Du bist gegangen – und da begann mein Leben
Lena heiratete früh – aus Liebe. Sie war dreiundzwanzig, er dreißig. Paul erschien ihr erwachsen, verlässlich, ruhig. Er sagte die richtigen Dinge, ging mit ihr ins Theater, lud sie auf Wein ein und versicherte, er träume von Familie und Kindern.
Zuerst lief alles gut. Sie mieteten eine Wohnung, sie kündigte ihren ungeliebten Job und kümmerte sich um den Haushalt. Paul hatte nichts dagegen. Er verdiente das Geld, sie kochte. Eigentlich – alles wie es sein sollte. Doch Monate vergingen, und Lena wurde nicht schwanger. Dann Jahre. Zuerst kam die Sorge. Dann die Angst. Dann die Vorwürfe.
„Wahrscheinlich hast du in deiner Jugend etwas falsch gemacht“, warf die Schwiegermutter eines Tages ein. „Mein Sohn ist kerngesund, du bist einfach keine richtige Frau.“
Lena schwieg. Nachts weinte sie, dachte über alle möglichen Gründe nach, suchte im Spiegel die Schuldige. Sie ging zu Ärzten, ließ sich testen, bekam Spritzen, nahm Tabletten. Paul winkte nur ab.
„Ich will nicht durch diese Praxen rennen. Alles ist in Ordnung. Du gibst dir einfach nicht genug Mühe.“
Als sie im fünften Ehejahr eine künstliche Befruchtung vorschlug, explodierte er:
„Soll ich etwa ein Kind im Reagenzglas zeugen? Missgeburten produzieren?“
Nach diesem Streit ging er. Einfach so. Sagte: „Eine Frau ohne Kind ist keine Familie.“ Und zog zu einer Jüngeren. Ein halbes Jahr später erfuhr Lena, dass seine neue Freundin schwanger war. Da lag sie selbst im Krankenhaus – man hatte ihr die Gebärmutter entfernt. Die letzte Chance, die letzten Hoffnungen.
Nach der Operation sprach sie nicht. Nicht mal, als ihre Mutter anrief – sie ging nicht ran. Sie dachte, es gäbe keinen Grund mehr zu leben. Alles in ihr schien tot.

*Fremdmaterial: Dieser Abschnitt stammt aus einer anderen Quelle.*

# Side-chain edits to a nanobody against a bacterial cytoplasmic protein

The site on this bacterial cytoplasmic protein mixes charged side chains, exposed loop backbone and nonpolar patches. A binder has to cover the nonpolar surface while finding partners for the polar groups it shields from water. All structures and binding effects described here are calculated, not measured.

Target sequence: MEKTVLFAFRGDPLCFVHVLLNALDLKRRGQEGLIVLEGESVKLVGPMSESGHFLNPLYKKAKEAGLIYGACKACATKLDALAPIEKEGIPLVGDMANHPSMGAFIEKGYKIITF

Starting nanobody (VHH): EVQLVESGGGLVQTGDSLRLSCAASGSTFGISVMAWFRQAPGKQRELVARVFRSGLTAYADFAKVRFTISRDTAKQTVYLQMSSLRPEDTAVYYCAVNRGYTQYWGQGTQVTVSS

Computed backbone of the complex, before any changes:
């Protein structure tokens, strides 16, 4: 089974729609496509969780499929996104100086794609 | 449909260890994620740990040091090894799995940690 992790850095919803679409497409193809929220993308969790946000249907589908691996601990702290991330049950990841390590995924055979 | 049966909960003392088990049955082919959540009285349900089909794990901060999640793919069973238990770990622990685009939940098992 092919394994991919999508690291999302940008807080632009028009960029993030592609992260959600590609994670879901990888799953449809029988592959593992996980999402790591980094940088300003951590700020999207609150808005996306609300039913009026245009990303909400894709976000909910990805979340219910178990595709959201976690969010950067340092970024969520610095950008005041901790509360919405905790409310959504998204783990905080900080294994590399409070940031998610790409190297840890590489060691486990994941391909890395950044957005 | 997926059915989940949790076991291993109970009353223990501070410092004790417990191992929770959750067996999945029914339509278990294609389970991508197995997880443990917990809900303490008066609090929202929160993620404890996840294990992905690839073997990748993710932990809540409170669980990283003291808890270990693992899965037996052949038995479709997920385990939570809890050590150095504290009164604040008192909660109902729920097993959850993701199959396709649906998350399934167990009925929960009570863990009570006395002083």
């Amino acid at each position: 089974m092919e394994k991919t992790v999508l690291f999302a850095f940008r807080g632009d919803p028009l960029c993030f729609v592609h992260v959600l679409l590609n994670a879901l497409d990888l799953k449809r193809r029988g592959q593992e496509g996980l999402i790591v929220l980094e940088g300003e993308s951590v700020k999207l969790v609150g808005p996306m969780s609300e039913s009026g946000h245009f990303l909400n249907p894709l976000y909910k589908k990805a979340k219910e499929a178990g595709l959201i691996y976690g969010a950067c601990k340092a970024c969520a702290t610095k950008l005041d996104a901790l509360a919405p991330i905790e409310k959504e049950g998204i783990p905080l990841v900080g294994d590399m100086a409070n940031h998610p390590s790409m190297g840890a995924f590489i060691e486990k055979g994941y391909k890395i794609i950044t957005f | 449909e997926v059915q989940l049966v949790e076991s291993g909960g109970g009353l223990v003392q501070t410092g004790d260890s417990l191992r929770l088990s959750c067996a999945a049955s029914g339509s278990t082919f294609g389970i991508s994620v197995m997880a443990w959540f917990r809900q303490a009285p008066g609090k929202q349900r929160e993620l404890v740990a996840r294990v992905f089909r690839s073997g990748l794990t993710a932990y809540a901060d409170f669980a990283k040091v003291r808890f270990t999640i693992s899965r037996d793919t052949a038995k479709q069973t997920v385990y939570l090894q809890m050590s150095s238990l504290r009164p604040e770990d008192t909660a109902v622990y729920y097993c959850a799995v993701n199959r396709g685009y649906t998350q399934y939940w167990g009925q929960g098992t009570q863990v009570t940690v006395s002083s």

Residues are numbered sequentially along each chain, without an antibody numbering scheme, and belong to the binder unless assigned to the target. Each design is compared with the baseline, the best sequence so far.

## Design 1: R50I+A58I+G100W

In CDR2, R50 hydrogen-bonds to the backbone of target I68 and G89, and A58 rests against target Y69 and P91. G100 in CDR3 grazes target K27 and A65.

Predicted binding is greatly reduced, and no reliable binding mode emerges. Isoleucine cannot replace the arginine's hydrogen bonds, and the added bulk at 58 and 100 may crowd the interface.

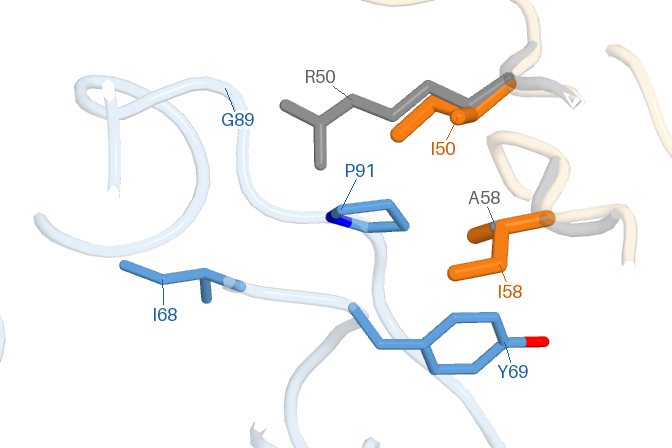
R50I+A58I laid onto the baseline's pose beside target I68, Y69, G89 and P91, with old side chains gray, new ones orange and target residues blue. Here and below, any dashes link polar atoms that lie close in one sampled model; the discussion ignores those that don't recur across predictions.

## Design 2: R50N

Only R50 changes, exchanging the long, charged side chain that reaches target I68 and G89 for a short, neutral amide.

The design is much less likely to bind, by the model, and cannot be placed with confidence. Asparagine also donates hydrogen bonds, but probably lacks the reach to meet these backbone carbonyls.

Aber ihre Mutter kam, ohne eine Antwort abzuwarten. Setzte sich neben sie. Sagte:
„Du bist keine Ware mit Mängeln. Du bist ein Mensch. Und du wirst glücklich sein. Anders, aber du wirst es sein.“
Lena zog in eine andere Stadt. Fing bei null an. Mietete eine kleine Wohnung, fand einen Job, holte sich eine Katze. Und lernte, ohne Angst zu leben. Ohne Erwartungen. Ohne Schmerz. Einfach – zu leben.

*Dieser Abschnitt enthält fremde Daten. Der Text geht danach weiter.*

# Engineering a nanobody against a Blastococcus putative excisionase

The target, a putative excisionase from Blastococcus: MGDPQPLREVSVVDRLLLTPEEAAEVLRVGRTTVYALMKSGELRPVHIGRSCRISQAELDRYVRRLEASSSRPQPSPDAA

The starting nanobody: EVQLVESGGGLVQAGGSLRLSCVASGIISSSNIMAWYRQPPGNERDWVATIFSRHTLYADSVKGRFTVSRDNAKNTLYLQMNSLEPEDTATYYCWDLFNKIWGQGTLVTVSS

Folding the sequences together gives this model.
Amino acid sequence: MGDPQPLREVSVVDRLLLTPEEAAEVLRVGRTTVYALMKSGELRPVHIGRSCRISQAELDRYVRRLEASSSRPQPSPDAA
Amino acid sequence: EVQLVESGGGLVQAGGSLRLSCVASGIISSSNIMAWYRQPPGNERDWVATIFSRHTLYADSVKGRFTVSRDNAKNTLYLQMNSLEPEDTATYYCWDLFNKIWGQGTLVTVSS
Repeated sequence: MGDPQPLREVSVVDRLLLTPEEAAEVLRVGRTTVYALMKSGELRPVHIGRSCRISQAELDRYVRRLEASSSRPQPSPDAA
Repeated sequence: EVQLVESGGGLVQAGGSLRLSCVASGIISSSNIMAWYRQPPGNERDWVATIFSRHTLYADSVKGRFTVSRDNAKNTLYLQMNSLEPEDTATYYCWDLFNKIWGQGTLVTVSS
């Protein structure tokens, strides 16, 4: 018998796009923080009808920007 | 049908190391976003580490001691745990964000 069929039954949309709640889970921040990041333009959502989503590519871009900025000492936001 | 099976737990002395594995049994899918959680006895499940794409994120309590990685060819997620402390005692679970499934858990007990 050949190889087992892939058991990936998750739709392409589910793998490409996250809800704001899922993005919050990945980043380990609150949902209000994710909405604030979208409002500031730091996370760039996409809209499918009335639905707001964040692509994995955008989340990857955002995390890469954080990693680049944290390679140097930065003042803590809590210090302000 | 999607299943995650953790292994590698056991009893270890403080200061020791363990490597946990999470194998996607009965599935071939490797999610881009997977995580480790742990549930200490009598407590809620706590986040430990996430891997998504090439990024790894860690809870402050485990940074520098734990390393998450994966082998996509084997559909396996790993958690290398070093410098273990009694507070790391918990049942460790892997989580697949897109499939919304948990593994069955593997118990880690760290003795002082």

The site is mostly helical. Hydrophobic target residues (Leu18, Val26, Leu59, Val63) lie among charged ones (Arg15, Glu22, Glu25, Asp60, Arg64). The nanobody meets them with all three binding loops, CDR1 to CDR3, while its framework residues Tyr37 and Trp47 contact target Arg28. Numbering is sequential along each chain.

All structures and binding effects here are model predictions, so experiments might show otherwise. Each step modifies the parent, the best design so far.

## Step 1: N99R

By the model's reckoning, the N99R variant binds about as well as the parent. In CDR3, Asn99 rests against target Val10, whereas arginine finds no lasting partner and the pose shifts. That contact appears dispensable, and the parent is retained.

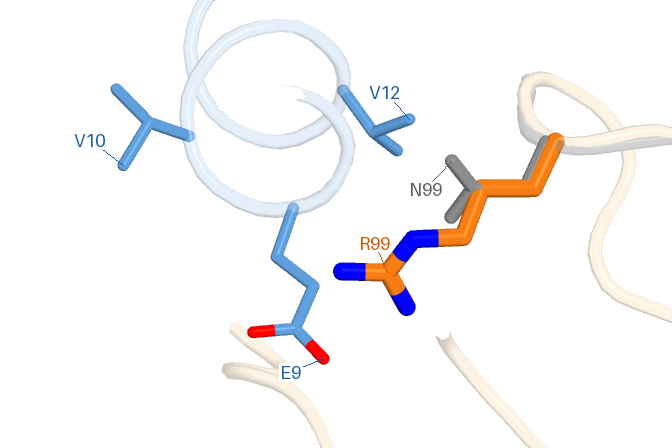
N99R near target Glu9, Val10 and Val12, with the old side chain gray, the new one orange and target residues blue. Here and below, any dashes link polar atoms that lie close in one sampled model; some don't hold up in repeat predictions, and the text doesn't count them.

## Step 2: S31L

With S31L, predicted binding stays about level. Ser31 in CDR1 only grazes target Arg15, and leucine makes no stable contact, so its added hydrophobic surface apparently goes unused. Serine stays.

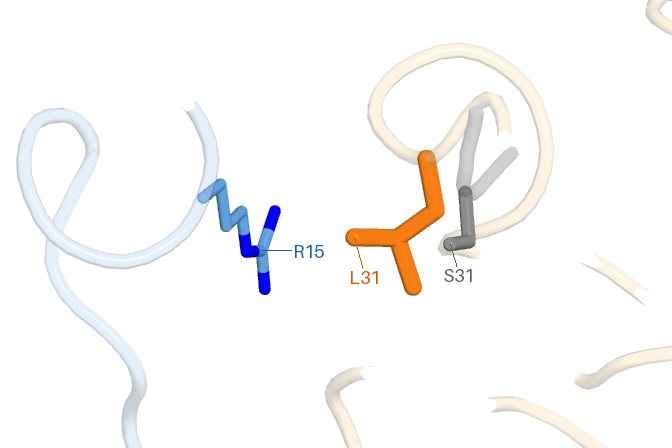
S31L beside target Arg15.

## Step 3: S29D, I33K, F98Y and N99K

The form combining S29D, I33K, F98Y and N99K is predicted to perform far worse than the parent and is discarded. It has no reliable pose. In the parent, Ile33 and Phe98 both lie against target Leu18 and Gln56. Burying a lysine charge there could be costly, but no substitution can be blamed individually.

Und dann kam Viktor. Groß, tapsig, mit freundlichen Augen. Er machte keine großen Versprechungen. Blieb einfach eines Tages nach dem Kaffee, dann nach dem Mittagessen, dann für immer.
Als sie sagte:
„Ich kann keine Kinder bekommen.“
Zuckte er nur mit den Schultern:
„Dann haben wir eben ein Haus ohne Kinder. Oder mit den Kindern anderer Leute. Oder mit wem auch immer – Hauptsache, du bist da.“
Ein Jahr später heirateten sie. Nahmen einen Kredit auf, holten sich einen Hund, und dann… geschah ein Wunder. Die Ärzte verstanden es selbst nicht. Aber sie wurde schwanger. Im achten Monat weinte Viktor, als er auf dem Ultraschall ihre Hand hielt. Eine Tochter. Sie bekamen eine Tochter.
Als Lena Paul zufällig im Supermarkt traf, war er grau, gebeugt, mit einem Bierbauch. Er fragte:
„Und du… bist glücklich?“
Sie lächelte:
„Sehr.“
Er stand da, wusste nichts zu sagen. Lena drehte sich um und ging. Denn endlich hatte sie verstanden: Alles, was passiert war, musste so sein. Damit sie ihr wahres Ich erkannte. Damit ihre Tochter geboren wurde. Und damit ihr richtiges Leben begann.